Insurance Premium Tax

Accounting for Insurance Premium Tax: The special accounting scheme: Withdrawals or expulsions from the scheme

Withdrawal

Regulation 26 deals with the situation where an insurer withdraws from the special accounting scheme. They may voluntarily withdraw from the scheme, subject to the restrictions set out below.

This regulation allows an insurer to write to us, stating that the scheme shall not apply to them as regards accounting periods beginning on or after a future date specified in that notification.

Regulation 26(2) sets out where the scheme will continue to apply to an insurer:

…unless and until-

(a) he has made all the returns which he was required to make;

(b) he has paid all the tax which was payable in respect of the accounting periods for which he was required to make those returns; and

(c) the scheme has applied as regards such number of relevant accounting periods as is required in order for the scheme to have applied to him for a period of not less than twelve consecutive months beginning with the first day of the initial period;…

Expulsion

An insurer may only be expelled from the scheme in the circumstances set out in Regulation 27(1). Any situation in which you consider such steps to be necessary should be referred to the Financial Services Team since we envisage that this power will be used only in exceptional circumstances. These circumstances include instances where insurers deliberately delay the creation of the tax point under the special accounting scheme:

In any case where the Commissioners consider it necessary for the protection of the revenue, including (but not restricted to) a case where the revenue is prejudiced by reason of the premium written date in relation to premiums falling in accounting periods later than those in which falls the date of receipt, they may give notice to an insurer who has made the notification under regulation 21(1) that the scheme is not to apply to him; and the scheme shall accordingly not apply or cease to apply, as the case may be.

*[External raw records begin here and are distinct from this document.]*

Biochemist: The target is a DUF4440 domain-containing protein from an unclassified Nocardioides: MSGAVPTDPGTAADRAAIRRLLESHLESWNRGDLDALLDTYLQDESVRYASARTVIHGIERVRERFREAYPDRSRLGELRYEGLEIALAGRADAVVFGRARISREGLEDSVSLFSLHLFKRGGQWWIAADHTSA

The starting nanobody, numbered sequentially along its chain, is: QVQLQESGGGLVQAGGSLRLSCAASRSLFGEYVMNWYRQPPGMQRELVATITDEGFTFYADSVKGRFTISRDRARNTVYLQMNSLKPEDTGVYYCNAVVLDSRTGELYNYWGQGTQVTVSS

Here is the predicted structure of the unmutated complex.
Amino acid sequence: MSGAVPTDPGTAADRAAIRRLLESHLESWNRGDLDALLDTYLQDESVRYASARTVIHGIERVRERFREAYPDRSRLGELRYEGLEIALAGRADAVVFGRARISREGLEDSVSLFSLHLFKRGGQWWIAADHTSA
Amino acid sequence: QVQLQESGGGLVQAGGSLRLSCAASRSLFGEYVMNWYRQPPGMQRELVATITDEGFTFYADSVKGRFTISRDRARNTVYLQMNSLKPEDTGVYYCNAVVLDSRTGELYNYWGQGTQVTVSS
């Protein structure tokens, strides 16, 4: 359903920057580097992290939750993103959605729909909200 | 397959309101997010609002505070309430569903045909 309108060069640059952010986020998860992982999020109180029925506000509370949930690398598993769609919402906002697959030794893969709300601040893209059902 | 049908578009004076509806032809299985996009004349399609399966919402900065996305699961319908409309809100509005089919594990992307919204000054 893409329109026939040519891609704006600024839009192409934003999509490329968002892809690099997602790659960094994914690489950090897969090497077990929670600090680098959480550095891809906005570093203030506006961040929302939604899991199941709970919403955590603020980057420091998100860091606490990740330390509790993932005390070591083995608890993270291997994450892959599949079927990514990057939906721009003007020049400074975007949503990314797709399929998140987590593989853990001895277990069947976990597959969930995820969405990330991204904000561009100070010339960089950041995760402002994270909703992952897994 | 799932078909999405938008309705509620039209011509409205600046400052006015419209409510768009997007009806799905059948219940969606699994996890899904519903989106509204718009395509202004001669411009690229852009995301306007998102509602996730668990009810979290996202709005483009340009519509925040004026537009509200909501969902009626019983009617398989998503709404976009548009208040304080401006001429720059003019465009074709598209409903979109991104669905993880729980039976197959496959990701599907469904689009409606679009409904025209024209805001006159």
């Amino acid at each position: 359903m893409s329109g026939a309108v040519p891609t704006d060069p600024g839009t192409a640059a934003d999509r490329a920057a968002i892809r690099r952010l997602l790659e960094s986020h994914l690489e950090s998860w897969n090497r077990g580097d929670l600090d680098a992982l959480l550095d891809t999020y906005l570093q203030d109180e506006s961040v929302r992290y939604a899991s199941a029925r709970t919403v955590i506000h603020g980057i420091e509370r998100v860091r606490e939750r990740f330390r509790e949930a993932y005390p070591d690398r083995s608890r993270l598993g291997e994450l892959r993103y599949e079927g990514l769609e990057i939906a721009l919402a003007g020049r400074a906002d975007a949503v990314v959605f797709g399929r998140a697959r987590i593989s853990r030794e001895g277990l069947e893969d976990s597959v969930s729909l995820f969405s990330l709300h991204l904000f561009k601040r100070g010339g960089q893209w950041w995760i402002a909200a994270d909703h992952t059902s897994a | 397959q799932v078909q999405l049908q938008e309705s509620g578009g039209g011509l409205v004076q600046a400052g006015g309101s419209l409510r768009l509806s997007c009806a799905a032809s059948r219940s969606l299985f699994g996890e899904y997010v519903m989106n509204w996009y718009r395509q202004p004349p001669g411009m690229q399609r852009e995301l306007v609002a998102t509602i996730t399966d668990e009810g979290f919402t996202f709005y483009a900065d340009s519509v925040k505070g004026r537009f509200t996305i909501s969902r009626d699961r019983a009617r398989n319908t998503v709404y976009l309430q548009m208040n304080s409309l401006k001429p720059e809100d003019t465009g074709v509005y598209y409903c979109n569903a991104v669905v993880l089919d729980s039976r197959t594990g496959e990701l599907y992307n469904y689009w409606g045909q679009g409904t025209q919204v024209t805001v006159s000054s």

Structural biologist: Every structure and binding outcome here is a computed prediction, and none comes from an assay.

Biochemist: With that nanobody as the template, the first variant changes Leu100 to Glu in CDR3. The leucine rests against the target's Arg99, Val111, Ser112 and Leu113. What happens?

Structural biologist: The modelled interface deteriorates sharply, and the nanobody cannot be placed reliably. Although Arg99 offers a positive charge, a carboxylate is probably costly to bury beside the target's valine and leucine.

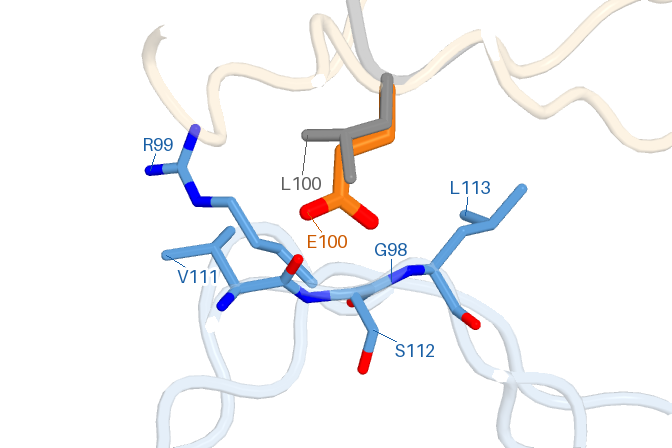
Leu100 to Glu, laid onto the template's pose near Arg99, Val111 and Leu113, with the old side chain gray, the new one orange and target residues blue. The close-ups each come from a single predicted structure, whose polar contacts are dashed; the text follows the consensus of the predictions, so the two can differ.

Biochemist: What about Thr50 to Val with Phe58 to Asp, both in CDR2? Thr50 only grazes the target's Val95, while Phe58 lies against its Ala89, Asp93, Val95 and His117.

Regulation 27(2) describes how an expulsion becomes effective. It says:

Where a notice is given under paragraph 1 above [Regulation 27(1)] before the last day of the initial period, the scheme shall not apply to any of the accounting periods of the insurer.

Regulation 27(3) supplements 27(2), and says:

Where a notice is given under paragraph 1 above [Regulation 27(1)] on or after the last day of the initial period, the notice shall specify the accounting period of the insurer with effect from which the scheme is not to apply to him, being an accounting period the last day of which falls after the date the notice is given.

These provisions mean that if an insurer is expelled from the scheme during the first period in which the scheme applies to them, they will be treated as if the scheme had not applied to them at all. The insurer will be required to account for the tax due on all premiums received during that period. (Put simply, the insurer must use the cash receipt method.) If an insurer is expelled on or after the last day of the first period in which the scheme applies to them, the expulsion is effective from the start of a later period (most likely to be the next tax period) provided that “the last day (of that later period) falls after the date the notice is given”.